Being an agent or manager for such folks -- and for workers in other sectors, such as athletes -- was a growing job description. L.A. harbored 7,600 agents and managers in 2013, a five-year gain of about 21%.
The Otis Report documents just how badly print media have declined as a large share of the advertisers and readers switched to online media. Newspapers, magazines and book publishers shed 37% of their L.A. County workforce between 2008 and 2013, a loss of 4,200 jobs that left the sector with 7,200 employees in 2013. Print publishing has been overtaken by Internet publishing and broadcasting, which added 1,600 jobs from 2008 to 2013, up to 8,300.
Out of 70 "creative occupations" in L.A. County for which earnings figures were available, only five paid a six-figure median salary.
They were advertising and promotions managers ($133,320), art directors ($130,700), marketing managers ($129,190), software designers ($114,980) and producers/directors ($102,860).

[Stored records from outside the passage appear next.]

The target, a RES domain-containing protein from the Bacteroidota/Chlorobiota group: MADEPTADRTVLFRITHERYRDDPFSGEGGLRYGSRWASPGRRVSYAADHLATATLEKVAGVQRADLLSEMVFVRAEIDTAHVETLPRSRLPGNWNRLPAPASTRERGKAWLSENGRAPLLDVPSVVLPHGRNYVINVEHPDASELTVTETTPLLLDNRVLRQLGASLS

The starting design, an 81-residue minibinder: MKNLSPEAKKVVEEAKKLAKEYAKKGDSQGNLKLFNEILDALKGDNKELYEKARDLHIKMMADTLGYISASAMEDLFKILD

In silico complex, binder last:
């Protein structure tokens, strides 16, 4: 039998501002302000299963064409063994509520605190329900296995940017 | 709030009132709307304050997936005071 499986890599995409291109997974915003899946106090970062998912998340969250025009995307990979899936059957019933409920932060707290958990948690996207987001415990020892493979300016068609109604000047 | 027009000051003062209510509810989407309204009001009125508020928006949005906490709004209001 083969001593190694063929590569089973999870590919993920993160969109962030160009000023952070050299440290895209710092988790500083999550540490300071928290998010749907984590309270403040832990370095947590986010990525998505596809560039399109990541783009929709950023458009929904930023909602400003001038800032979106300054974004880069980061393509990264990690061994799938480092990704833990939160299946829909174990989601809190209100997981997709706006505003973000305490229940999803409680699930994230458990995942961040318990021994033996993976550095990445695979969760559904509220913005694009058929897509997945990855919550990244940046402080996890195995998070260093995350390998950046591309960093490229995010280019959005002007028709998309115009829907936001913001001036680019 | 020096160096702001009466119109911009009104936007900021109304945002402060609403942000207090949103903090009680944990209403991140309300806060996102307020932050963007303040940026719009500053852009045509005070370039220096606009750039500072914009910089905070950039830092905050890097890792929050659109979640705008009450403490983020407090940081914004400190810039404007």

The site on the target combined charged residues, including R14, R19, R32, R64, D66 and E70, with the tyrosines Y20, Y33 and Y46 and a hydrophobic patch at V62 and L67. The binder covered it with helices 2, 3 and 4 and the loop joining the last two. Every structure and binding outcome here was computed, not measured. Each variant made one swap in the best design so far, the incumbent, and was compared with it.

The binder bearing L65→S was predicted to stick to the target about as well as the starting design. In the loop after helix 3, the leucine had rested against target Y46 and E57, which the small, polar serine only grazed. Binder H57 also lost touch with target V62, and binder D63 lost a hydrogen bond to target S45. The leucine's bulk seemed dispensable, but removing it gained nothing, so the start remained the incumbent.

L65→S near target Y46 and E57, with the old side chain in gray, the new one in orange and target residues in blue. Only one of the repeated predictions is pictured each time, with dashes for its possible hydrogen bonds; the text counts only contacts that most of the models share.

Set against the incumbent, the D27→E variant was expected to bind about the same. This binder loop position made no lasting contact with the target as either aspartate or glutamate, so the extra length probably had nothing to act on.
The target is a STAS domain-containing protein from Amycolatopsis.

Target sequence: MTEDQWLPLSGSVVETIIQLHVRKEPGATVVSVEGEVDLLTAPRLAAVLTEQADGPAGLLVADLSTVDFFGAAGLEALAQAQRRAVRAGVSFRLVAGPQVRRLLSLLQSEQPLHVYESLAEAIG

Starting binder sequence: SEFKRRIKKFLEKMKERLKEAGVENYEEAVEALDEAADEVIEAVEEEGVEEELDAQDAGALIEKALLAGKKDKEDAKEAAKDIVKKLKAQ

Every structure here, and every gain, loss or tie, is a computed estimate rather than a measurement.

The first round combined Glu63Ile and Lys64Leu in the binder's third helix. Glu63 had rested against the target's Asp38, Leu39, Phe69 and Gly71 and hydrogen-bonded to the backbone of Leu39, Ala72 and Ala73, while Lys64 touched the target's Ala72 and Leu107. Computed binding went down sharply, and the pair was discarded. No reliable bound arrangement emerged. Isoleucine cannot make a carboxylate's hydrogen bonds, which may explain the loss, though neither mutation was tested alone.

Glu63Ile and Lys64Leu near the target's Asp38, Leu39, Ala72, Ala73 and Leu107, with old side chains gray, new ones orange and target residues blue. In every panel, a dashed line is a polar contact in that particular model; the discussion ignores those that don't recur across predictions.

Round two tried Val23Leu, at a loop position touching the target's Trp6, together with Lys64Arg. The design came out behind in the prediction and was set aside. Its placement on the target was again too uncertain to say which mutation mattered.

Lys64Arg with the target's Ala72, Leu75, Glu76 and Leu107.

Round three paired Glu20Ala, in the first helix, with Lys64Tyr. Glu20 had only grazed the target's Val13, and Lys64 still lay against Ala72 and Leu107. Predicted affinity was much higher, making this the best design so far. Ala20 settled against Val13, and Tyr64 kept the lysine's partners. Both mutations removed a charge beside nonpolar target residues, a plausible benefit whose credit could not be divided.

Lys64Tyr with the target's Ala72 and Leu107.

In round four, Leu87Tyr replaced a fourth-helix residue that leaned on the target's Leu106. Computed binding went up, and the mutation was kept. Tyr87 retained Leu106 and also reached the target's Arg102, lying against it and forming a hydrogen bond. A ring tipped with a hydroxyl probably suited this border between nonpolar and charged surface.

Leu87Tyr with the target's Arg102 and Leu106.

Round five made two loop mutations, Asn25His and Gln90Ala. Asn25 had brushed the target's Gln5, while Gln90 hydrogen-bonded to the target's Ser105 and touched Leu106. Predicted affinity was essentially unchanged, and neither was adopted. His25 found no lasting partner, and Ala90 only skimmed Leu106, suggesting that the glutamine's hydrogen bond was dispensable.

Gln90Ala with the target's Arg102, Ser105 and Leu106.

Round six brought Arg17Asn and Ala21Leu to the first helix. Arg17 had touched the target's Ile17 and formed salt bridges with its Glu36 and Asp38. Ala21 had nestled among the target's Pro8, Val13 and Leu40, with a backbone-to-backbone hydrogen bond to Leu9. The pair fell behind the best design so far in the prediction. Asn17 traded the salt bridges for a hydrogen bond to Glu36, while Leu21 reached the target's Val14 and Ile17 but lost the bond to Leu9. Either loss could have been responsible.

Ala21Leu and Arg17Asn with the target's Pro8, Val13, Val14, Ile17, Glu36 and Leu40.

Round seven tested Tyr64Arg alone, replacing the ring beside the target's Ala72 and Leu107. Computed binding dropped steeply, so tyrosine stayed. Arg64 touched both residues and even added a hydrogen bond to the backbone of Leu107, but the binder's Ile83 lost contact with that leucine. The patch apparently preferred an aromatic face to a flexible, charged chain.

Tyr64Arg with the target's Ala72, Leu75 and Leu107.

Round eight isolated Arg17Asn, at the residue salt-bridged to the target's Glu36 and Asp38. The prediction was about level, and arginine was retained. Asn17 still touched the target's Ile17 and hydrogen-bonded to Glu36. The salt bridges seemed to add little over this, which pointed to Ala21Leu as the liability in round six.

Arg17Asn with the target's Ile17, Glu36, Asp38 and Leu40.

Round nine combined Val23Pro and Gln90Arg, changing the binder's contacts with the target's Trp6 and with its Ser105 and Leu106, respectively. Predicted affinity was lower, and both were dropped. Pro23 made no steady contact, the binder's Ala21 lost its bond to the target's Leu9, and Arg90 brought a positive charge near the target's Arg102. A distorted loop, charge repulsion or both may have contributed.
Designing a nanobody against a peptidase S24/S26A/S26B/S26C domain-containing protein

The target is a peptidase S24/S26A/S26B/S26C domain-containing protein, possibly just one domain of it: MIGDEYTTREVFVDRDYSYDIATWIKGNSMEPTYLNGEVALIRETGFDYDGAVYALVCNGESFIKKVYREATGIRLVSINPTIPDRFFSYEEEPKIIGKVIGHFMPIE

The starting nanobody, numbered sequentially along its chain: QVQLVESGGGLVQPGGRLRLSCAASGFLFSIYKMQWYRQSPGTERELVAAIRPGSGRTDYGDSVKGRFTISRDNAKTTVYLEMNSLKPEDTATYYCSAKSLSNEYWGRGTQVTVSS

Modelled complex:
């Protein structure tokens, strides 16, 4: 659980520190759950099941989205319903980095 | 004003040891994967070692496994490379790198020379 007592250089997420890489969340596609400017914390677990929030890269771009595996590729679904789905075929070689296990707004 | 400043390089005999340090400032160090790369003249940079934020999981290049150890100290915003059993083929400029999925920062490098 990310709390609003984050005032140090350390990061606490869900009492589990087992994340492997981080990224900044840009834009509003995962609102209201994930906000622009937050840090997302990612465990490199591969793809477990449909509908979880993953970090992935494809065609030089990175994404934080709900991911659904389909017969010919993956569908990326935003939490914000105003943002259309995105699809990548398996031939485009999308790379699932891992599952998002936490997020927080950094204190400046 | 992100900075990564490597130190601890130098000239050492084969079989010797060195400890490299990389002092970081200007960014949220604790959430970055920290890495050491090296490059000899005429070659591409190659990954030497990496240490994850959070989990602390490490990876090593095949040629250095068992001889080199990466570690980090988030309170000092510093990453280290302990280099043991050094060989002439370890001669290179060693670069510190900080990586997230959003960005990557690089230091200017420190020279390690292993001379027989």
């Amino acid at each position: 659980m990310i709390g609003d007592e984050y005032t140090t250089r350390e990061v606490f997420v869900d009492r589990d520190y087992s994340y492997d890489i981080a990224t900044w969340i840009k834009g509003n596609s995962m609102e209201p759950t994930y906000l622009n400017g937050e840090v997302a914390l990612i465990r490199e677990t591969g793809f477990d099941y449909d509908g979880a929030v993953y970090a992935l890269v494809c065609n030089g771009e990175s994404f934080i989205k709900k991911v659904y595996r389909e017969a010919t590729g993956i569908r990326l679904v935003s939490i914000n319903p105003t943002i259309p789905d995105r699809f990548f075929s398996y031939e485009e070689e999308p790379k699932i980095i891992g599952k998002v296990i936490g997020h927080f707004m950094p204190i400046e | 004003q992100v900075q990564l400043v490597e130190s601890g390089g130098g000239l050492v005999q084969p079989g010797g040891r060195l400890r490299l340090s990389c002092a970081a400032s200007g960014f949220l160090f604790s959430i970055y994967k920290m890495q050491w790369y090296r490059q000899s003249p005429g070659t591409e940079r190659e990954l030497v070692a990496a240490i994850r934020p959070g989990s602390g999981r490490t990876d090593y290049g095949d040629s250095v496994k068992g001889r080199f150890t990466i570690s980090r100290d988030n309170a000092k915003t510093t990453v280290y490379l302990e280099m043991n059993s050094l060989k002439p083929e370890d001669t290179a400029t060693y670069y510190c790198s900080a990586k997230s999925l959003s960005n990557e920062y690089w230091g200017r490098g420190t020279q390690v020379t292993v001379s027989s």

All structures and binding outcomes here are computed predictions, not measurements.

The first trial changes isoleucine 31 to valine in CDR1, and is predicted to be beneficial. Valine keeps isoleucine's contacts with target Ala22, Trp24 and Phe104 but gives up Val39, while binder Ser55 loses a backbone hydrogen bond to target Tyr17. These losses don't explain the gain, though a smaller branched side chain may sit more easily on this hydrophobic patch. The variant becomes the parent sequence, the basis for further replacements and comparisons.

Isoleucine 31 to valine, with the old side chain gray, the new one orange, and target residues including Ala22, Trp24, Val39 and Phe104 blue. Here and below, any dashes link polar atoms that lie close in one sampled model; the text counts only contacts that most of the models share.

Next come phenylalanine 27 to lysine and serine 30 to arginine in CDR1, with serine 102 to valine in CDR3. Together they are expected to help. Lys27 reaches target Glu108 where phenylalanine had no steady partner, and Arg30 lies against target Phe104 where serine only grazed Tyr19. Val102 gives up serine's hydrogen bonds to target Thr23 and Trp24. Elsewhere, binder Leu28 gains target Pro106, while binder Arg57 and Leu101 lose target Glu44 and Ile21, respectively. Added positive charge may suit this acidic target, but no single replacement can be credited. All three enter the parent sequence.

About 45,000 people in L.A. County fit those job descriptions. Median means half the workers in a job make more and half make less.
In Orange County, 11 occupations paid a six-figure median -- and college and university arts and liberal arts teachers accounted for the discrepancy.
Teaching architecture pays a median of $66,590 in L.A. County and $124,830 in O.C. In fact, seven of the eight teaching categories for which figures were available for Orange County paid a six-figure median. In L.A. there were no six-figure wages among the nine teaching categories. (Library science teachers came closest, at $96,050; teachers of art, music and drama made $70,320 in L.A., with no figure available for Orange County.)
Kimberly Ritter-Martinez, an economist on the team that wrote the Otis Report, said it's probably not a case of Orange County institutions of higher learning being all that lavish toward their faculty. Instead, she said that L.A. has far more colleges and vocational schools than O.C., and they probably employ a larger share of part-time faculty whose earnings would skew the median wage downward.
Other examples of median earnings for creative work in L.A. County:
Writers and authors, $95,810; film and video editors, $85,800; architects, $81,380; librarians, $71,350; curators, $65,350; music directors and composers, $63,560; fine artists, including sculptors, painters and illustrators, $58,370; graphic designers, $52,440; camera operators in film and television, $49,290; reporters, $37,490.
Film projectionists are the creative sector's worst-paid workers, at $21,660. No earnings figures were available for actors, dancers, choreographers or musicians.
Public television station KCET has scheduled an hourlong broadcast about the Otis Report on March 24 at 8 p.m.